Angela Hewitt's Haydn and Handel
Handel / Haydn, A. Hewitt (released on September 8, 2009) Hyperion CDA67736 | 67'25" |
What it reveals is an approach that is not as scholarly as you might expect from Hewitt: in it she notes that the Bärenreiter edition records a different conclusion to the G major chaconne recorded here (HWV 435). Preferring the edition she learned in her youth, she chooses to play it instead, and well she should. As she also notes, Trevor Pinnock plays the critical edition in his recording: she is aware of the research and the differences of the editions, and she is not presenting her recording as anything but what she likes to play. She also seems to have no trouble making other changes, adding octaves to the left hand in places to give a fuller sound, for example.

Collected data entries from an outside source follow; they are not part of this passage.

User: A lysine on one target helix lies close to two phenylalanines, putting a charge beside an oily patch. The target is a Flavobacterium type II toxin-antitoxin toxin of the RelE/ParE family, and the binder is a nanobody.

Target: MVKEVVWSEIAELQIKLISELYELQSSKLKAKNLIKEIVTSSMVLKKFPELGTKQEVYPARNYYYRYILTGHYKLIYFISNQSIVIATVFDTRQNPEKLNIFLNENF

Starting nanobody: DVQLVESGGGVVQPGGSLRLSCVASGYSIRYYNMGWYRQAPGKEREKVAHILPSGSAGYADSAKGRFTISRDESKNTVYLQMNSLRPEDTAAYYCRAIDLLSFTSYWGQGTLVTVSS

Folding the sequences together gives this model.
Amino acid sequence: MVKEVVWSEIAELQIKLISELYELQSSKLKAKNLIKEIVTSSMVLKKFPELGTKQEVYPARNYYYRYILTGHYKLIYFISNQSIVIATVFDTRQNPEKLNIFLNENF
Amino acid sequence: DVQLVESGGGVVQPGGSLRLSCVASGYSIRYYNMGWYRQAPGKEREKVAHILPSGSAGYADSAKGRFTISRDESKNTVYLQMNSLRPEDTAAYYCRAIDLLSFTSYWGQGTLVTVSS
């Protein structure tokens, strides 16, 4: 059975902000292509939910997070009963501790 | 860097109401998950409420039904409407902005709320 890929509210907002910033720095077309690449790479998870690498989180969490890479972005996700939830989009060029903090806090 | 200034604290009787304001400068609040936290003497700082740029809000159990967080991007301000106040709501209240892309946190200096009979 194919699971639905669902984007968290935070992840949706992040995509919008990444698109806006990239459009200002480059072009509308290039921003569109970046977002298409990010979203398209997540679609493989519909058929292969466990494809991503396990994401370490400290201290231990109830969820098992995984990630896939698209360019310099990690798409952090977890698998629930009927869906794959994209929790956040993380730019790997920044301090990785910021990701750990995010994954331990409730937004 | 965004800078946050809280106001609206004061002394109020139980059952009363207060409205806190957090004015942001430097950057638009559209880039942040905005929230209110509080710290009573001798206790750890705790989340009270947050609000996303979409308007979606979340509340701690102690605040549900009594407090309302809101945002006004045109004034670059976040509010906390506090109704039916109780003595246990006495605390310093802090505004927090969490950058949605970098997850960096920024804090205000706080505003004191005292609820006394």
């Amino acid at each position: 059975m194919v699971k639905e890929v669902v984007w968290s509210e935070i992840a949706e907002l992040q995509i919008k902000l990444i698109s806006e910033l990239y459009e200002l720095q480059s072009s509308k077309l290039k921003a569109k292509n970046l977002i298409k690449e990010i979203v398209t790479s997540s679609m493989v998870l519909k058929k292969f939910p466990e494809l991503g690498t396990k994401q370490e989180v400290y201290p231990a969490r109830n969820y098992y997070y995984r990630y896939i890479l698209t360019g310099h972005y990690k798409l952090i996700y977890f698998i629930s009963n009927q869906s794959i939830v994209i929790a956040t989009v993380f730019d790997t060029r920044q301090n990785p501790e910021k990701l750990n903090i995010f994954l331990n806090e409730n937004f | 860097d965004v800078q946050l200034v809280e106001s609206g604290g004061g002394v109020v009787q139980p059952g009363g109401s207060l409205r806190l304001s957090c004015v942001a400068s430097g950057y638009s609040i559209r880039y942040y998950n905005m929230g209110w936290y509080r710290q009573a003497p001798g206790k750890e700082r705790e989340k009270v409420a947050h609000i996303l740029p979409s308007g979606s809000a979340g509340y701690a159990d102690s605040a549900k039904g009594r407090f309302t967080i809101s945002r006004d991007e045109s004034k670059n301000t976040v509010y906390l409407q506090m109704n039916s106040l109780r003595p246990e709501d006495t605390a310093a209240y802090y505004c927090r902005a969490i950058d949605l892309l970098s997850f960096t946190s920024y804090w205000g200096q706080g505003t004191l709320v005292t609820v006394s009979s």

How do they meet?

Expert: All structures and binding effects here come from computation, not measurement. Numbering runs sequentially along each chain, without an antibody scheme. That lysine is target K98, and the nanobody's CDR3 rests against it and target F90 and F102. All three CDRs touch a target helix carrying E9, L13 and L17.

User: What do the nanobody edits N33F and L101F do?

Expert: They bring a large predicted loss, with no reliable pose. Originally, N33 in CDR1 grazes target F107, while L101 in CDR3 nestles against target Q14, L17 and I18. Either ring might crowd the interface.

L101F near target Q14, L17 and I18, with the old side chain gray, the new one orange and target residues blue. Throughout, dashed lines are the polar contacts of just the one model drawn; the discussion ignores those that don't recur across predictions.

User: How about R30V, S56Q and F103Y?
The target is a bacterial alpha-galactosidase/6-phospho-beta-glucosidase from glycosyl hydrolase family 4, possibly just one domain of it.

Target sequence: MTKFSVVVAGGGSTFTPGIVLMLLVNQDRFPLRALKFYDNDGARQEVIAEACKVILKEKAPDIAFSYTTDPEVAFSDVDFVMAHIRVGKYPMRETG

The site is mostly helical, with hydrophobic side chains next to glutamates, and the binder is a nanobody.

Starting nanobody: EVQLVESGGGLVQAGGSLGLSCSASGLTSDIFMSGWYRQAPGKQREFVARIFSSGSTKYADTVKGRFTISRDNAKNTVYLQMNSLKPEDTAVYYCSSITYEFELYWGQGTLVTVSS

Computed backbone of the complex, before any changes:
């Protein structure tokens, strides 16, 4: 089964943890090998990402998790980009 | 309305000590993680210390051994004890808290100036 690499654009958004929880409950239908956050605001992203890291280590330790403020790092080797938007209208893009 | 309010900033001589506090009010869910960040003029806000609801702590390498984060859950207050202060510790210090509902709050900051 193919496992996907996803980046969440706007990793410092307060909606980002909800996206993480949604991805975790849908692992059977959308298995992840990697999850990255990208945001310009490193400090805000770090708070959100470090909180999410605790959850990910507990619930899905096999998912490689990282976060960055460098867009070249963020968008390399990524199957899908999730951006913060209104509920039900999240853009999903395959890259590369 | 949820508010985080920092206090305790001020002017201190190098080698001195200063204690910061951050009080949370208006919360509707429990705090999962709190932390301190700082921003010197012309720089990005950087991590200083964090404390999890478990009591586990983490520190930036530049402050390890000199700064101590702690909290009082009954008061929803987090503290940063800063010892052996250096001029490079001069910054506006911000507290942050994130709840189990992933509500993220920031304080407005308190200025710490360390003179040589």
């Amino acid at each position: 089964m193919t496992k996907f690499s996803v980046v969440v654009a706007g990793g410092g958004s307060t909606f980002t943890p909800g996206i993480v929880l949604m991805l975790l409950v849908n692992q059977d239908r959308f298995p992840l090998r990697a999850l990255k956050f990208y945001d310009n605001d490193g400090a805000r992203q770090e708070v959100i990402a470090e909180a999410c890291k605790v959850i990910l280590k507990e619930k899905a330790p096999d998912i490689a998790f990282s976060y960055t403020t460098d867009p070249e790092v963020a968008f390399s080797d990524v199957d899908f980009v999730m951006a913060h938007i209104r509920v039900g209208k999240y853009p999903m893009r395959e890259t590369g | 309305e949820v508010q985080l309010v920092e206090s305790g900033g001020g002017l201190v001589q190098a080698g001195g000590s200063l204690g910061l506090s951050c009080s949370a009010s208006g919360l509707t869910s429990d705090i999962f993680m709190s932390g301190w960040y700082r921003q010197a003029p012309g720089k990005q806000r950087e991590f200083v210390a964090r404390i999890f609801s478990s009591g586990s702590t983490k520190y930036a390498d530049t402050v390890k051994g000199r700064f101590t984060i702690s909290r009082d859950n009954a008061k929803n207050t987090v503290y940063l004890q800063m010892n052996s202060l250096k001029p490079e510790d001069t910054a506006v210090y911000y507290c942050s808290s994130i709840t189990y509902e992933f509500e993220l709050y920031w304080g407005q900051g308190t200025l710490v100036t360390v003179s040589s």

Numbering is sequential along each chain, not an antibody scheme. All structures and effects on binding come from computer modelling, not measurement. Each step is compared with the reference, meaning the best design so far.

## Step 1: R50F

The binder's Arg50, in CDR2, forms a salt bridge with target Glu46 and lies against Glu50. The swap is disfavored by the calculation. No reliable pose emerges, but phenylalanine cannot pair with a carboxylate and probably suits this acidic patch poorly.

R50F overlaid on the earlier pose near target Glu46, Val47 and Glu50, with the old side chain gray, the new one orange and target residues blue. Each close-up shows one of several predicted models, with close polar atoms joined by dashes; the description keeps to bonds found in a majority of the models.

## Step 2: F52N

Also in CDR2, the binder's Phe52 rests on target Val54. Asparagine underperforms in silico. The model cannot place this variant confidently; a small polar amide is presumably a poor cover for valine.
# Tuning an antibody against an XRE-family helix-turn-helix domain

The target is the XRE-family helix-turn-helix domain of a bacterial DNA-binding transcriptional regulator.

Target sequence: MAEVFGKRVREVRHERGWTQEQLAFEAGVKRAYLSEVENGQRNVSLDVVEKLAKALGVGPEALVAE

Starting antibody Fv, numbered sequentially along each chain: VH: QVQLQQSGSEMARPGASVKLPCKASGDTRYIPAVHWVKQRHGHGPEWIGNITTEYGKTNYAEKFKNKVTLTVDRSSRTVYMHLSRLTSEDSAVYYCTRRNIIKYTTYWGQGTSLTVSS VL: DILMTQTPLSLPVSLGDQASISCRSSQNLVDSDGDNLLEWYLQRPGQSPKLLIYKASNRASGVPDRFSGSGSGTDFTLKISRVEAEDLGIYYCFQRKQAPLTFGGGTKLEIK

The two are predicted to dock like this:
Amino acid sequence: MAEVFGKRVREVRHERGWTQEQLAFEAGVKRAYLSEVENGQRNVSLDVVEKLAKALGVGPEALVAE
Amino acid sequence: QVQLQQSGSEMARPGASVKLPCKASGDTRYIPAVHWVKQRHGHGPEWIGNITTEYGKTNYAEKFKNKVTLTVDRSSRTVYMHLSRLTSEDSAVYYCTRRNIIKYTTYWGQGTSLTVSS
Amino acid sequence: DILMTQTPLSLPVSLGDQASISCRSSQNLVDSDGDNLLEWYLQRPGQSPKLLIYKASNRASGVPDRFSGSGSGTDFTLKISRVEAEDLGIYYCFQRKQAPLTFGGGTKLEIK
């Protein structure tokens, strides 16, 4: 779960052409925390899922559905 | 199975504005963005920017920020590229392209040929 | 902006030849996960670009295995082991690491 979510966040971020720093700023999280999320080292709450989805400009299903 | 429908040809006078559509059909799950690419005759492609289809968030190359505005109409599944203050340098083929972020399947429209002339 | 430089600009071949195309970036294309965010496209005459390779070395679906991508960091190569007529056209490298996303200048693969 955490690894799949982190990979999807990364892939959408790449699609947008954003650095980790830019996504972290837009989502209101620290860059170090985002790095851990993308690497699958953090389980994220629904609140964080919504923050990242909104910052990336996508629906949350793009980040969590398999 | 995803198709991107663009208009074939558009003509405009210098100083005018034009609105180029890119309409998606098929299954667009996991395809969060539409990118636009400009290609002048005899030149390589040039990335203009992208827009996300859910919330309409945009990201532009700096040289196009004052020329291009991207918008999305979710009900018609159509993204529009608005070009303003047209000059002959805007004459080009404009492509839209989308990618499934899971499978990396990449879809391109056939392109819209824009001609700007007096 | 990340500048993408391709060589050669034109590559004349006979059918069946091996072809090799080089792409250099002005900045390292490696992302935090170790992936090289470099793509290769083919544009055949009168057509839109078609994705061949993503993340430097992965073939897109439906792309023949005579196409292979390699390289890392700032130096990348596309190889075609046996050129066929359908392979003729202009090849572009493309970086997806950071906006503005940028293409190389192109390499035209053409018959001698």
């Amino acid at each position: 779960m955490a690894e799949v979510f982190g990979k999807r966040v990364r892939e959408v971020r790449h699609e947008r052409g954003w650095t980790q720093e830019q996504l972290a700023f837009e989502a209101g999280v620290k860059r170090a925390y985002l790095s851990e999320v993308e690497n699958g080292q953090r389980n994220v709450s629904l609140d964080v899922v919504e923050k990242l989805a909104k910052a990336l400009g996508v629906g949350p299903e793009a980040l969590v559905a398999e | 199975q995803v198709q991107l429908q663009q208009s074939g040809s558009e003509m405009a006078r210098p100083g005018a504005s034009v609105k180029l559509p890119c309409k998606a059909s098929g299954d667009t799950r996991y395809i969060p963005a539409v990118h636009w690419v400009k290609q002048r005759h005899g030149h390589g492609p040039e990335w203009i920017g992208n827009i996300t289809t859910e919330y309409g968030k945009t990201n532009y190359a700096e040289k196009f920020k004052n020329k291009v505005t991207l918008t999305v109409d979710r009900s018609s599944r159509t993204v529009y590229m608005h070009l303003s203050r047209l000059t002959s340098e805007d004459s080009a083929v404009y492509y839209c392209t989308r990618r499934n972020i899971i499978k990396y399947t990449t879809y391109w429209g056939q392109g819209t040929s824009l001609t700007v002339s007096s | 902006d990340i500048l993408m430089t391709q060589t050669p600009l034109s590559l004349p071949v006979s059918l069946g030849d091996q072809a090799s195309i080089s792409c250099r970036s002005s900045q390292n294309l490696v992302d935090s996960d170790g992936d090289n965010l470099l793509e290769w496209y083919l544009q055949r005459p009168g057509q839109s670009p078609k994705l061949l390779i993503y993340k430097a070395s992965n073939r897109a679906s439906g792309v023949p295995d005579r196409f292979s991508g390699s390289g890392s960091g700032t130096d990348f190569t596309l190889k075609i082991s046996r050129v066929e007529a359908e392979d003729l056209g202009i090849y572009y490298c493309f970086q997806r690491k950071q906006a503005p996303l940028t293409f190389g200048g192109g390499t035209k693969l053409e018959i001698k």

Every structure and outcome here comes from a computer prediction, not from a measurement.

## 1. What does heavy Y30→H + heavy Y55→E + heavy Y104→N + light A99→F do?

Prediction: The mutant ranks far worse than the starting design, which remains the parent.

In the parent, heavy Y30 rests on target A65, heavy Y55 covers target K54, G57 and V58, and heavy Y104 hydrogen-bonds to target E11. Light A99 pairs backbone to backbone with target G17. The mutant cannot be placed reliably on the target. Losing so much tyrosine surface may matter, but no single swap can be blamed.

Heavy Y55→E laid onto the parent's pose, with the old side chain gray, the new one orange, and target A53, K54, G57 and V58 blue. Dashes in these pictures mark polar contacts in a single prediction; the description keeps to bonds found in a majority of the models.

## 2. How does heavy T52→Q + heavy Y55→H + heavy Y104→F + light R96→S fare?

Hewitt's Haydn is no less pleasing, with the filigree runs in the F minor variations, played so memorably by Alfred Brendel at his Washington farewell recital, light as a Rococo feather. Yes, I would still rather have my Haydn on a fortepiano, as heard from Kristian Bezuidenhout at the Library of Congress a couple years ago, but nothing wrong with hearing the sonatas from more pianists (a disc from Rafał Blechacz was the most recent example of the sonata recorded by Hewitt, no. 52).